• _EXERCISE GOAL_: Retype exactly the lines below, beginning with the first and ending with the line where "structure tokens, strides" appears.

+++ DATA FOR THIS TASK +++

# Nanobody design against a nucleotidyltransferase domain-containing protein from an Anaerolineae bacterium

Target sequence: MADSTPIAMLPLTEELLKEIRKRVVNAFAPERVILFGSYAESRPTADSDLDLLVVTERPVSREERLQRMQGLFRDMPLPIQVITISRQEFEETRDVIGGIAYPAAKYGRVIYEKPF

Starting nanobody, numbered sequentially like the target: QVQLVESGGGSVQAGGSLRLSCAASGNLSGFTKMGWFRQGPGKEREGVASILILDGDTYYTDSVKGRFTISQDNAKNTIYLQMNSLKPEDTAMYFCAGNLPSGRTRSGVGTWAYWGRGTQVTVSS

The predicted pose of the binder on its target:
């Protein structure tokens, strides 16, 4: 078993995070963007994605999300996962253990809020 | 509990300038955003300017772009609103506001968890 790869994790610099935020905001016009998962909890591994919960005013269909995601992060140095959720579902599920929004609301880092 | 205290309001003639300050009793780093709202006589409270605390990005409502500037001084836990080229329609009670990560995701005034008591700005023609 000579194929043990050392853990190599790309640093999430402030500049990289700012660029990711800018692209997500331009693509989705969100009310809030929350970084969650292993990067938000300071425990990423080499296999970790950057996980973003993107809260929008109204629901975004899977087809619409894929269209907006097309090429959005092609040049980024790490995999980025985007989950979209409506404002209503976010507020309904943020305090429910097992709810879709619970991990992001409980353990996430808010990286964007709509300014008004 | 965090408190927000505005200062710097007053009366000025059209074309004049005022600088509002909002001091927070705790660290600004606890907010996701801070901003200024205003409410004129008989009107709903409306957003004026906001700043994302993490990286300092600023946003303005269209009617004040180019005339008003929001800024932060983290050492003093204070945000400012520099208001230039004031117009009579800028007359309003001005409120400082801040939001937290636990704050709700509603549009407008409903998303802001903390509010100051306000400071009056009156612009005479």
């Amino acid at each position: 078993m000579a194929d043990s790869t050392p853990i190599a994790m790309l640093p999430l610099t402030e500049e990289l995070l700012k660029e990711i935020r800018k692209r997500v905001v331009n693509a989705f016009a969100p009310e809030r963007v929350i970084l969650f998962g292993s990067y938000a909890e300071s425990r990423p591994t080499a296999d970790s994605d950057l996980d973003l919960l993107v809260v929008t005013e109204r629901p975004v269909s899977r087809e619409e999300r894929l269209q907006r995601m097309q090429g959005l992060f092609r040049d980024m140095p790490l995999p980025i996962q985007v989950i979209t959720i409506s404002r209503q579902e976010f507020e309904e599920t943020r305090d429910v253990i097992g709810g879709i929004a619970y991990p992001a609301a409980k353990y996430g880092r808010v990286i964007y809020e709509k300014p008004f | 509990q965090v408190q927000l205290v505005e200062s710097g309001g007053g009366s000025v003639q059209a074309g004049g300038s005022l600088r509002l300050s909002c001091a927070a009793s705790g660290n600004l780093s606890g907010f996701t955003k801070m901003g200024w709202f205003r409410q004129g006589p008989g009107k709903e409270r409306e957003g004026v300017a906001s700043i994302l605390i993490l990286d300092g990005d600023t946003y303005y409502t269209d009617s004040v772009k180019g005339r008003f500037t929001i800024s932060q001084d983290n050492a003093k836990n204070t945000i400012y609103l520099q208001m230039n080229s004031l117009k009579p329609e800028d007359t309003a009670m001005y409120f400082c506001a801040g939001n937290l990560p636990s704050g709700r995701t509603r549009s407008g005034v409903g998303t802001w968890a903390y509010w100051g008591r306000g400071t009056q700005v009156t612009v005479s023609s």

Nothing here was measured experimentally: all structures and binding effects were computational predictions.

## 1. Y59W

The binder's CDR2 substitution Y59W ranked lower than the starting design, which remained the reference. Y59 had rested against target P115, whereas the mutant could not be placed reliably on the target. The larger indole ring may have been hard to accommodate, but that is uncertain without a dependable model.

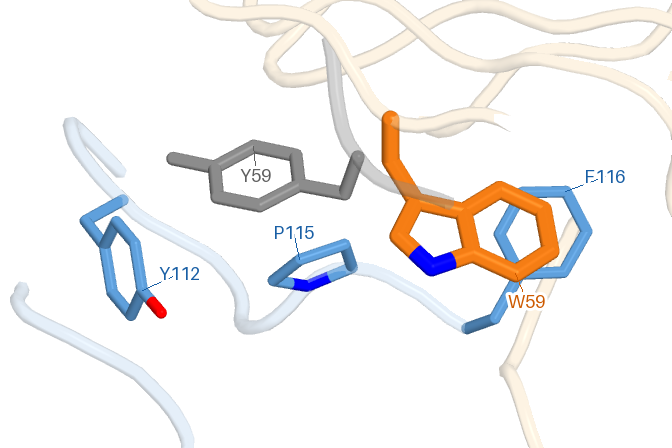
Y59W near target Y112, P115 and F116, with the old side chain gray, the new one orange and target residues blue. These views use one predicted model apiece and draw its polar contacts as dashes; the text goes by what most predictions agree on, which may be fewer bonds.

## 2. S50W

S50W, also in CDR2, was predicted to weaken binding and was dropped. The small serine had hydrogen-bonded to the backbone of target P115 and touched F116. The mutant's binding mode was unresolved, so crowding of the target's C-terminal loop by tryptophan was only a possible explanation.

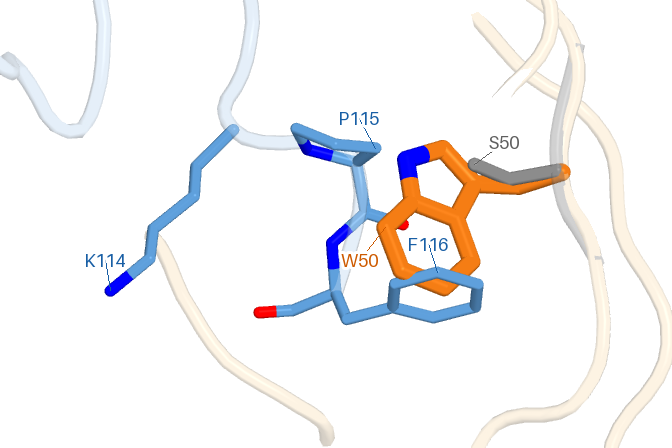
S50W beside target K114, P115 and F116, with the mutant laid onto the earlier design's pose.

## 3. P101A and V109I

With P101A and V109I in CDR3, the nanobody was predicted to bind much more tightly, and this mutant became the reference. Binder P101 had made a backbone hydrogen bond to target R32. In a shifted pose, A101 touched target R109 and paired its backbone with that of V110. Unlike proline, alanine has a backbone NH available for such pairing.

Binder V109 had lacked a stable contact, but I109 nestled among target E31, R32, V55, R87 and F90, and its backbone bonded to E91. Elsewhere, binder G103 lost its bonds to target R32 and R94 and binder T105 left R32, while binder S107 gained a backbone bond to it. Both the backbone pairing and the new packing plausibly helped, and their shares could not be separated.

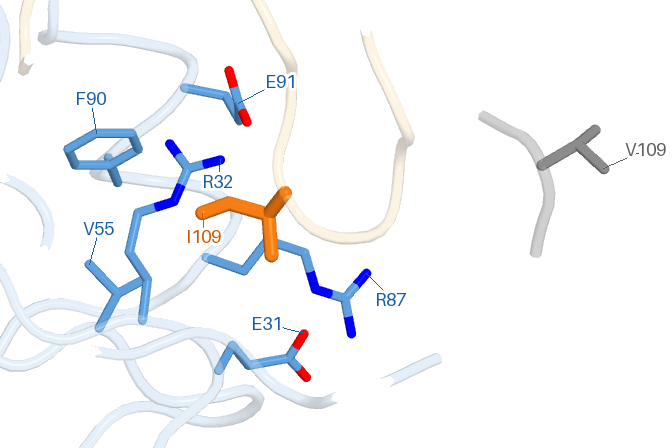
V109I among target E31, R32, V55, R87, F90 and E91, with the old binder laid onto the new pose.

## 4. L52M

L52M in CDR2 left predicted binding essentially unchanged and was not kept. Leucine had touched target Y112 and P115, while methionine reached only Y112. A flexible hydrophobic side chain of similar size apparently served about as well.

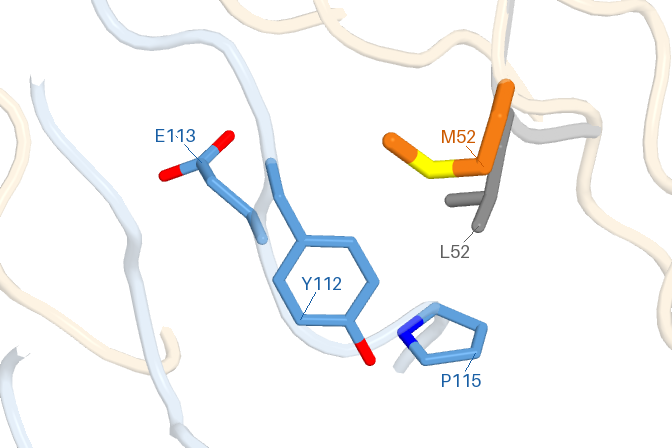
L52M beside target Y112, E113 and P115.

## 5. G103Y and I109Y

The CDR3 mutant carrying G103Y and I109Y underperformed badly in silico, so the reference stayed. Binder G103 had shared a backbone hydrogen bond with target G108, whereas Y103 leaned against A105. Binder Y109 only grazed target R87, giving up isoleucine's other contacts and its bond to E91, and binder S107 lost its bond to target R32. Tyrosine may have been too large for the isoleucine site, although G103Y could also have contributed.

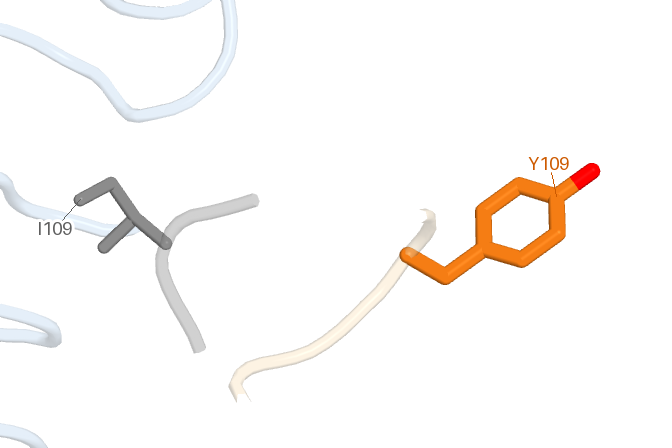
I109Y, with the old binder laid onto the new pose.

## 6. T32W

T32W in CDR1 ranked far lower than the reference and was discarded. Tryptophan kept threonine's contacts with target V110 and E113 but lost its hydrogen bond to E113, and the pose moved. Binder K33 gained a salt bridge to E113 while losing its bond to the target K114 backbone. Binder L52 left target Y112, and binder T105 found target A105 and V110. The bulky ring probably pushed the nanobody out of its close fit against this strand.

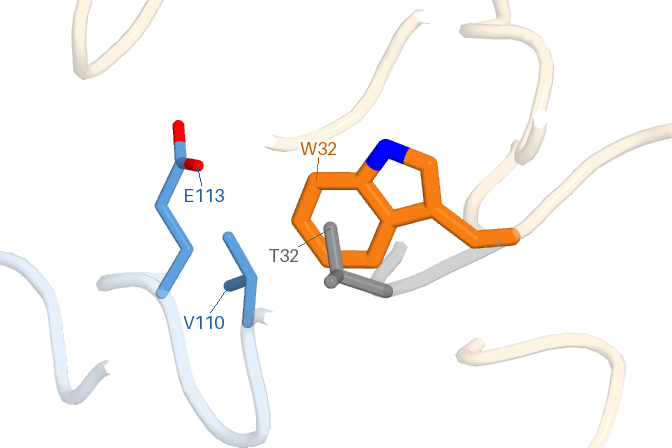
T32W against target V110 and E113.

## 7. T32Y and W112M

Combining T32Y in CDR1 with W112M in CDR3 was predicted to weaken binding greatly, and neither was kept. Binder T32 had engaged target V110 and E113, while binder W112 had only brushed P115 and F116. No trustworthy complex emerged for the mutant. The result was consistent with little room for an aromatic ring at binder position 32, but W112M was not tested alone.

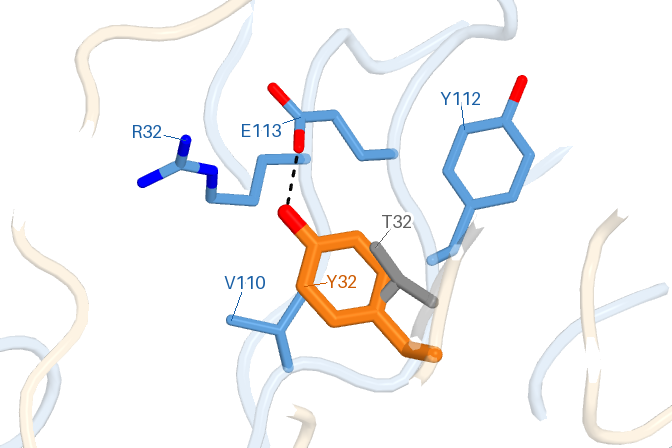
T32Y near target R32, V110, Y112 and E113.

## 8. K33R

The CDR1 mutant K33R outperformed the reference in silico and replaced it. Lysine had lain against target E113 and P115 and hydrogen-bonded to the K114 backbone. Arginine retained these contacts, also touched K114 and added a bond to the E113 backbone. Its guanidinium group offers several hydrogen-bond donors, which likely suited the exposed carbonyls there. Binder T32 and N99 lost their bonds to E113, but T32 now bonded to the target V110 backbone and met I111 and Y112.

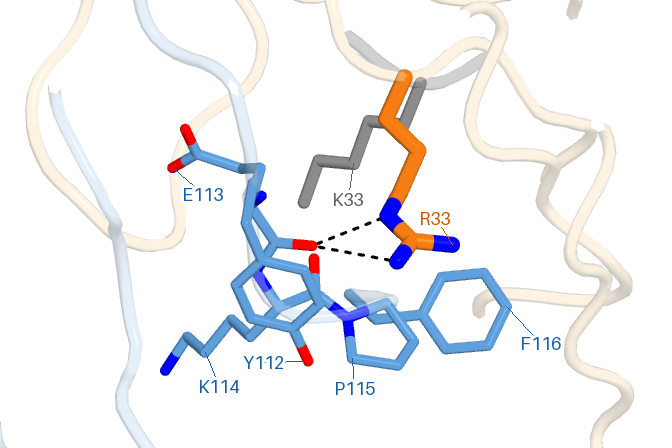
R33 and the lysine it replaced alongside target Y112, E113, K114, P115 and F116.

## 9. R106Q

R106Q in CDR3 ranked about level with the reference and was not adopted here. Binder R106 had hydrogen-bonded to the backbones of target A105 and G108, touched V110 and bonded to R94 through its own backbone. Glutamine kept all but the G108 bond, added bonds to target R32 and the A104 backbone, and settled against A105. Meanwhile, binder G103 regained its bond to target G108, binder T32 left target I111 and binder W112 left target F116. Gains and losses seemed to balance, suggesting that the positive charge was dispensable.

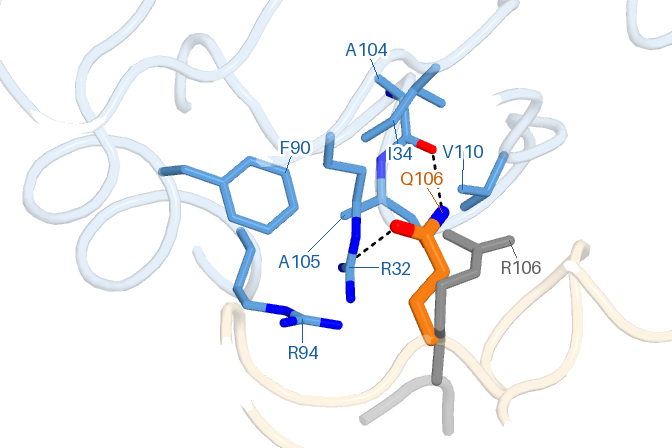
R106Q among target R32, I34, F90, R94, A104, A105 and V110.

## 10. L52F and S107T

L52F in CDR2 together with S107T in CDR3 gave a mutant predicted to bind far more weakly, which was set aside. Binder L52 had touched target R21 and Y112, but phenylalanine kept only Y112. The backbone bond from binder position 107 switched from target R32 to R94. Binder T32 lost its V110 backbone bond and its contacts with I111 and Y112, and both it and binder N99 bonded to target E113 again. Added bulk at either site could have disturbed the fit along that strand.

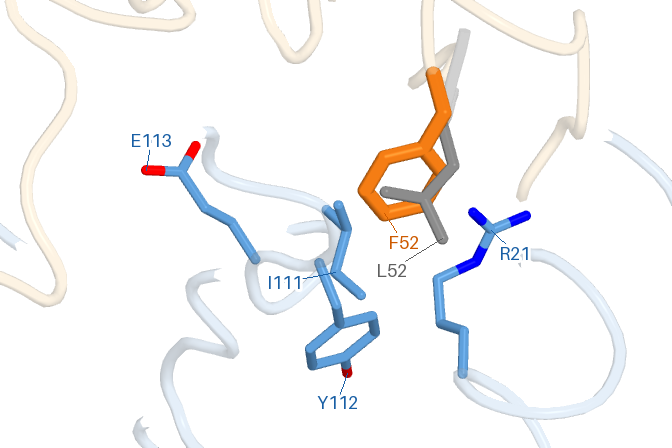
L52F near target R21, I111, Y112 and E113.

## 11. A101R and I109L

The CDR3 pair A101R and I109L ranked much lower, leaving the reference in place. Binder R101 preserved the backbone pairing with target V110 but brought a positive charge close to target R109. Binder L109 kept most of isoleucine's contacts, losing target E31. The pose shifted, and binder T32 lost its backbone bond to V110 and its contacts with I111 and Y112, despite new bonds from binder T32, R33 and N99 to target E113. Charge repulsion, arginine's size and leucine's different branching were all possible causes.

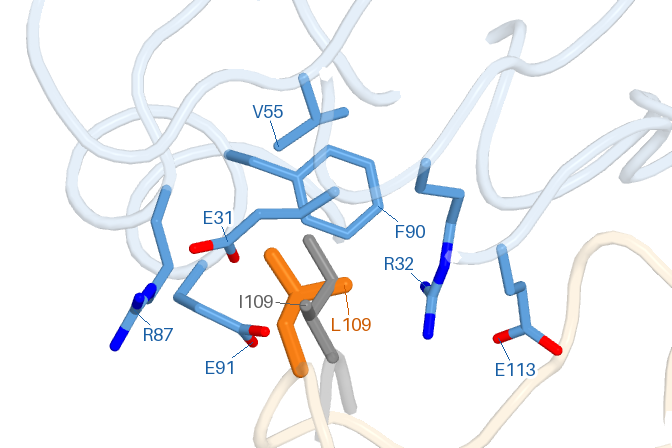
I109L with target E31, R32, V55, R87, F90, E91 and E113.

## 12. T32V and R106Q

+++

• _RESPONSE TO THE EXERCISE_:
# Nanobody design against a nucleotidyltransferase domain-containing protein from an Anaerolineae bacterium

Target sequence: MADSTPIAMLPLTEELLKEIRKRVVNAFAPERVILFGSYAESRPTADSDLDLLVVTERPVSREERLQRMQGLFRDMPLPIQVITISRQEFEETRDVIGGIAYPAAKYGRVIYEKPF

Starting nanobody, numbered sequentially like the target: QVQLVESGGGSVQAGGSLRLSCAASGNLSGFTKMGWFRQGPGKEREGVASILILDGDTYYTDSVKGRFTISQDNAKNTIYLQMNSLKPEDTAMYFCAGNLPSGRTRSGVGTWAYWGRGTQVTVSS

The predicted pose of the binder on its target:
């Protein structure tokens, strides 16, 4: 078993995070963007994605999300996962253990809020 | 509990300038955003300017772009609103506001968890 790869994790610099935020905001016009998962909890591994919960005013269909995601992060140095959720579902599920929004609301880092 | 205290309001003639300050009793780093709202006589409270605390990005409502500037001084836990080229329609009670990560995701005034008591700005023609 000579194929043990050392853990190599790309640093999430402030500049990289700012660029990711800018692209997500331009693509989705969100009310809030929350970084969650292993990067938000300071425990990423080499296999970790950057996980973003993107809260929008109204629901975004899977087809619409894929269209907006097309090429959005092609040049980024790490995999980025985007989950979209409506404002209503976010507020309904943020305090429910097992709810879709619970991990992001409980353990996430808010990286964007709509300014008004 | 965090408190927000505005200062710097007053009366000025059209074309004049005022600088509002909002001091927070705790660290600004606890907010996701801070901003200024205003409410004129008989009107709903409306957003004026906001700043994302993490990286300092600023946003303005269209009617004040180019005339008003929001800024932060983290050492003093204070945000400012520099208001230039004031117009009579800028007359309003001005409120400082801040939001937290636990704050709700509603549009407008409903998303802001903390509010100051306000400071009056009156612009005479």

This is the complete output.